ABOUT THIS TASK:
Within the material, how many of the lines include the word "polar"? State only that number.

SOURCE DATA:

========

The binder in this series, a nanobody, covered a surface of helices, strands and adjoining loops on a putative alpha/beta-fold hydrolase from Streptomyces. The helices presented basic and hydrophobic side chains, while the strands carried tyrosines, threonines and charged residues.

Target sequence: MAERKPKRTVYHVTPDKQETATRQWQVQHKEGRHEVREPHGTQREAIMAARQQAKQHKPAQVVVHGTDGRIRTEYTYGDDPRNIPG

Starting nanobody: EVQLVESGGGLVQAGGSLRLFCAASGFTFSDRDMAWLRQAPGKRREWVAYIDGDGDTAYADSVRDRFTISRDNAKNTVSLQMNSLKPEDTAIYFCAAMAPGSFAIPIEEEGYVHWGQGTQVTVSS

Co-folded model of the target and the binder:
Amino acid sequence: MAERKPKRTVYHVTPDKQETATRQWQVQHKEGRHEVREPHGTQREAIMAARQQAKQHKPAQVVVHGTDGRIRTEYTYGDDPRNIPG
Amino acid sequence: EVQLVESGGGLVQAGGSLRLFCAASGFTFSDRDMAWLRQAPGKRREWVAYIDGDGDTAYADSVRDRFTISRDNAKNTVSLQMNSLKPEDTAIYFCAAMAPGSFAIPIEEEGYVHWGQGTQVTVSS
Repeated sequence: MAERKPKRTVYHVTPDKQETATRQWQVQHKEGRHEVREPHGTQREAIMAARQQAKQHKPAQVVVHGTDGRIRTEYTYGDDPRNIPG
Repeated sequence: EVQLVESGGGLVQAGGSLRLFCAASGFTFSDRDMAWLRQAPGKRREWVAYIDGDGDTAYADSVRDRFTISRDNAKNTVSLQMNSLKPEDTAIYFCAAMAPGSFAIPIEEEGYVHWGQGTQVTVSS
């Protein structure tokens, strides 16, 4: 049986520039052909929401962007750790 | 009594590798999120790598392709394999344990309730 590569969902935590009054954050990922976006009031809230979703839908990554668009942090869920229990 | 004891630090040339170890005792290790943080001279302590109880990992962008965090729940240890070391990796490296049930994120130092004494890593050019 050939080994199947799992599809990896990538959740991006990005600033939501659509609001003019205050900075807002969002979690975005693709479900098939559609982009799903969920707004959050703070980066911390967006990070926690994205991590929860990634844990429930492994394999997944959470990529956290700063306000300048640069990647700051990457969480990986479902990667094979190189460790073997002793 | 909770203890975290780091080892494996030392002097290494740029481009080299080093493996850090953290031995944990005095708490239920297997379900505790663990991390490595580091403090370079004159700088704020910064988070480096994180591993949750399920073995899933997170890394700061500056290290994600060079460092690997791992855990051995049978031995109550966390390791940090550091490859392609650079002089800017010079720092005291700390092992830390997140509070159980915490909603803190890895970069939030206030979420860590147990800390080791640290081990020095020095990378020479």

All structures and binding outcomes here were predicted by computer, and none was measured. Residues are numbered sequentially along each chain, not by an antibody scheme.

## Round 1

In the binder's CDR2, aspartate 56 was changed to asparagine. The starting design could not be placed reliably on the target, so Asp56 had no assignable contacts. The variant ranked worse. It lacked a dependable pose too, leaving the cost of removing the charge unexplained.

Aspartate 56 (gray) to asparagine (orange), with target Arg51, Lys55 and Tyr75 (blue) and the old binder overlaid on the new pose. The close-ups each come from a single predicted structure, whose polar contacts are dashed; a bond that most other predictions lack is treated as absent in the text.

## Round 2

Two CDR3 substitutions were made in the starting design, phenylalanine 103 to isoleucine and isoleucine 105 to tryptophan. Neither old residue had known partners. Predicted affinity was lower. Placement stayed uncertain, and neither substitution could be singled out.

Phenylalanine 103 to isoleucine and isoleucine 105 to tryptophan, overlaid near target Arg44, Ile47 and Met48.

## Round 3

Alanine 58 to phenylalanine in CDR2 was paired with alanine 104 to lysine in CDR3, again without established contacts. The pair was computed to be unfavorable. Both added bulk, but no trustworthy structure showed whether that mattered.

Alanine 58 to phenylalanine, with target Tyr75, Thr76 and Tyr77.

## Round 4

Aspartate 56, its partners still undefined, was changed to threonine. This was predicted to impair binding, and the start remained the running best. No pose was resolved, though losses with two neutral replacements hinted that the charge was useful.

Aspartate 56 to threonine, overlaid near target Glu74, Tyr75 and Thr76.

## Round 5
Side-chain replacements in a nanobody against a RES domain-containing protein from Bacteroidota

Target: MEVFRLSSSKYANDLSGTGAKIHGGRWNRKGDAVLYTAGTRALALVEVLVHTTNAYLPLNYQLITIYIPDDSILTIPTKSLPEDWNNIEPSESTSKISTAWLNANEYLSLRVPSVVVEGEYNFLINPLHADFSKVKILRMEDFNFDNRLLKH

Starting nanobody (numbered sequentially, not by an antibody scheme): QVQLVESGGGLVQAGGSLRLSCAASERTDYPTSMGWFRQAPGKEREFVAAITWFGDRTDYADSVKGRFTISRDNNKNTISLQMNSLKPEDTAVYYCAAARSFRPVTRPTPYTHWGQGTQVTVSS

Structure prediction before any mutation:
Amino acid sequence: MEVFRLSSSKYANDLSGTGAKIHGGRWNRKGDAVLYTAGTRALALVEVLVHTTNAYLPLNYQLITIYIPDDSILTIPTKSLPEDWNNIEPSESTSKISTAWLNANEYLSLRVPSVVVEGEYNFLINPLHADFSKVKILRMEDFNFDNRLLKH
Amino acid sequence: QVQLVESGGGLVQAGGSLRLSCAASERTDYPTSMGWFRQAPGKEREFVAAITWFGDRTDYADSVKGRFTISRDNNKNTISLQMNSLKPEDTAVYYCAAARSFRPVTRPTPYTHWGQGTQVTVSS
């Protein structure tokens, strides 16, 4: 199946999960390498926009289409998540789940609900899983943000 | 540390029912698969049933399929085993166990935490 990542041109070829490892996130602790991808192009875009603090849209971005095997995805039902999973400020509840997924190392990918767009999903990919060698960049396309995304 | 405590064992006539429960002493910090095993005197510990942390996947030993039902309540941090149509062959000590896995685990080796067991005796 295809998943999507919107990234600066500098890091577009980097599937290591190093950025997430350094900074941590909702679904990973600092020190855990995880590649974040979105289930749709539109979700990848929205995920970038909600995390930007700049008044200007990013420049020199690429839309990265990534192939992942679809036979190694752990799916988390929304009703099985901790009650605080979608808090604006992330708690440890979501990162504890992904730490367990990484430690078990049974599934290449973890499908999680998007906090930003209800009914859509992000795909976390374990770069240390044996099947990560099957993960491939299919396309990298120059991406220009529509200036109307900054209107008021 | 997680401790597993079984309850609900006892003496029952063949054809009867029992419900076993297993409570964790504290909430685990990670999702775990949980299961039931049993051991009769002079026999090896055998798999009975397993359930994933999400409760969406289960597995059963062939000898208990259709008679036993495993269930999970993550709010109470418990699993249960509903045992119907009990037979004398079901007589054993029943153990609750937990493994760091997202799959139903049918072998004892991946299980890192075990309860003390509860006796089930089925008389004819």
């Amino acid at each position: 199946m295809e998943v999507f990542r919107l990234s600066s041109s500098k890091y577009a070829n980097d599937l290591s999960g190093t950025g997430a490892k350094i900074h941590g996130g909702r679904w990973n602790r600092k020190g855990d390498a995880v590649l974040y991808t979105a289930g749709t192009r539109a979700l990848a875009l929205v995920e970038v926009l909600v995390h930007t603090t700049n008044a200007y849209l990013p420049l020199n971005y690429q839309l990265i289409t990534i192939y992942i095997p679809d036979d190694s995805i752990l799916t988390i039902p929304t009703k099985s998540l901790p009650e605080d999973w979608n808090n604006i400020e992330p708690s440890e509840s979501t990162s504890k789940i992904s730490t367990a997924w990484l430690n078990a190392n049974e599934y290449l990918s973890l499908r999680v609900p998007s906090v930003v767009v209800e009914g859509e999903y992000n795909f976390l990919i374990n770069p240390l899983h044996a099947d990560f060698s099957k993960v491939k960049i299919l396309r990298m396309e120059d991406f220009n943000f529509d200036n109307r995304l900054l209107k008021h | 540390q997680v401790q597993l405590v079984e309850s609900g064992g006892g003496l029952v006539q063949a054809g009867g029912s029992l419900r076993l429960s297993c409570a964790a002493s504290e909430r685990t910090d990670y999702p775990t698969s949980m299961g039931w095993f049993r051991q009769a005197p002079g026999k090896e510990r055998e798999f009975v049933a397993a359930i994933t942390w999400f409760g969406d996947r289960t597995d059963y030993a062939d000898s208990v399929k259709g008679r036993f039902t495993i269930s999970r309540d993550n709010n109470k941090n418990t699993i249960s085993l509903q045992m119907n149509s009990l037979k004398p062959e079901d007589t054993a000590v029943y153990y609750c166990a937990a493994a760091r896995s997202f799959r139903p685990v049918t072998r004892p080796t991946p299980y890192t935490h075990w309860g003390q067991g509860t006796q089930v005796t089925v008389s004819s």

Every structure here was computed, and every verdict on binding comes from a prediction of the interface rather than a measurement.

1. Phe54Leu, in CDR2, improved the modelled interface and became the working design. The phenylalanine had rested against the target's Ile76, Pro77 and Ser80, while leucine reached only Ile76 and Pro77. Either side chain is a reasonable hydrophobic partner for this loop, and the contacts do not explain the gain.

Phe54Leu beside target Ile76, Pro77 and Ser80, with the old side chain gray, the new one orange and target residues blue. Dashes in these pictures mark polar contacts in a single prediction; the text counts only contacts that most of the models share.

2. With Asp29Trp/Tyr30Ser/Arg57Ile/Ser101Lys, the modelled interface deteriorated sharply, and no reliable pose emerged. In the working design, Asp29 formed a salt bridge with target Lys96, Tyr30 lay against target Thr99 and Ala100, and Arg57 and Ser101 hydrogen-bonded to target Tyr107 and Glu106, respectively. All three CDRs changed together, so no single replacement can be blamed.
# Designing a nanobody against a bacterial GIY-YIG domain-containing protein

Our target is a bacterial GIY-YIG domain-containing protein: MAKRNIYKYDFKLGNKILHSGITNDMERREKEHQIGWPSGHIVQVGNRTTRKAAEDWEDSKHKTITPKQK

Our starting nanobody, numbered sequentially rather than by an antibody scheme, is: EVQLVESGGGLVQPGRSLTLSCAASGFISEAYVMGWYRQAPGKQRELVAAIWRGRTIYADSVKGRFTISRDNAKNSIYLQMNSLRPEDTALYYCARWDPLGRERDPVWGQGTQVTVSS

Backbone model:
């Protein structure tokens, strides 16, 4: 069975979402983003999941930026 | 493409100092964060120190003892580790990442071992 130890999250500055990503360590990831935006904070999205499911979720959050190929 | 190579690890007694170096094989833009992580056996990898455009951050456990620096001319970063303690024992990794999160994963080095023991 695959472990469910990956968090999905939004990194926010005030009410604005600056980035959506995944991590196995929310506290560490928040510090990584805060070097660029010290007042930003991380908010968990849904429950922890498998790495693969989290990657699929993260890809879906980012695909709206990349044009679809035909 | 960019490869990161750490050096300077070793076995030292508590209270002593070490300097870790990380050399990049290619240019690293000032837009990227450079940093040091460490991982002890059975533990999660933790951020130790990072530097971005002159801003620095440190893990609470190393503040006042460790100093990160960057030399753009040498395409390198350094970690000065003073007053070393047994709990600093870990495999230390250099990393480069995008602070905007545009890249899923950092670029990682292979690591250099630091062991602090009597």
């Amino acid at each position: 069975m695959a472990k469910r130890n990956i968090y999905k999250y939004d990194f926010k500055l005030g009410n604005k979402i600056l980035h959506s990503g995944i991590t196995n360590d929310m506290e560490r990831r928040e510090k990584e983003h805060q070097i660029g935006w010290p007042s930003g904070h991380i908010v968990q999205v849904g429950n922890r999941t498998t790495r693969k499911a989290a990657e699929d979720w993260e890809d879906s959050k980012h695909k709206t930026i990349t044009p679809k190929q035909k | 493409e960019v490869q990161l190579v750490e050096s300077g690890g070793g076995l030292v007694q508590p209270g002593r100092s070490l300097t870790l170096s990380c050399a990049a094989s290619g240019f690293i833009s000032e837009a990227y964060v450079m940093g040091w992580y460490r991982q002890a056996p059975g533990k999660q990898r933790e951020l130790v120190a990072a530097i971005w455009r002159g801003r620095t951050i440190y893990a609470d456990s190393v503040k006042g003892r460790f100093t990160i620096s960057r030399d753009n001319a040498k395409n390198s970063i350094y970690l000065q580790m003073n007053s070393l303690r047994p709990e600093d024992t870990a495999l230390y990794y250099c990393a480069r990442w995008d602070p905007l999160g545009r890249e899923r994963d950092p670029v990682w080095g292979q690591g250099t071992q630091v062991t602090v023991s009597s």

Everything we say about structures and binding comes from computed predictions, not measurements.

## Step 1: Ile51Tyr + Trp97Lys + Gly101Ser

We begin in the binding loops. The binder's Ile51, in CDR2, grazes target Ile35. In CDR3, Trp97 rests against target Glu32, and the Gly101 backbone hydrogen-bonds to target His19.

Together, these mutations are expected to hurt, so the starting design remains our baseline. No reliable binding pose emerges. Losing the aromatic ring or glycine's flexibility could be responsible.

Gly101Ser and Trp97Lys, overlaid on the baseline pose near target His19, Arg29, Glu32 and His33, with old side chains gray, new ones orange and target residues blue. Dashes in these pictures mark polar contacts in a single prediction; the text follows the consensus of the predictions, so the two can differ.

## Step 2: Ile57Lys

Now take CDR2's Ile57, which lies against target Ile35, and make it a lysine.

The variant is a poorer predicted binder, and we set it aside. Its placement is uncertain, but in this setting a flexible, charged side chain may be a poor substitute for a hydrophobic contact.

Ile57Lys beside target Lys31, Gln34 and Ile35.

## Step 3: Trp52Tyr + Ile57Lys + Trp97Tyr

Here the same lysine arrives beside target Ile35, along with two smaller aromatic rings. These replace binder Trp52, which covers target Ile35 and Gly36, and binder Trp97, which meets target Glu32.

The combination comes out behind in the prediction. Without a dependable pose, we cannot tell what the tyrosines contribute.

========

COMPLETED EXERCISE:
3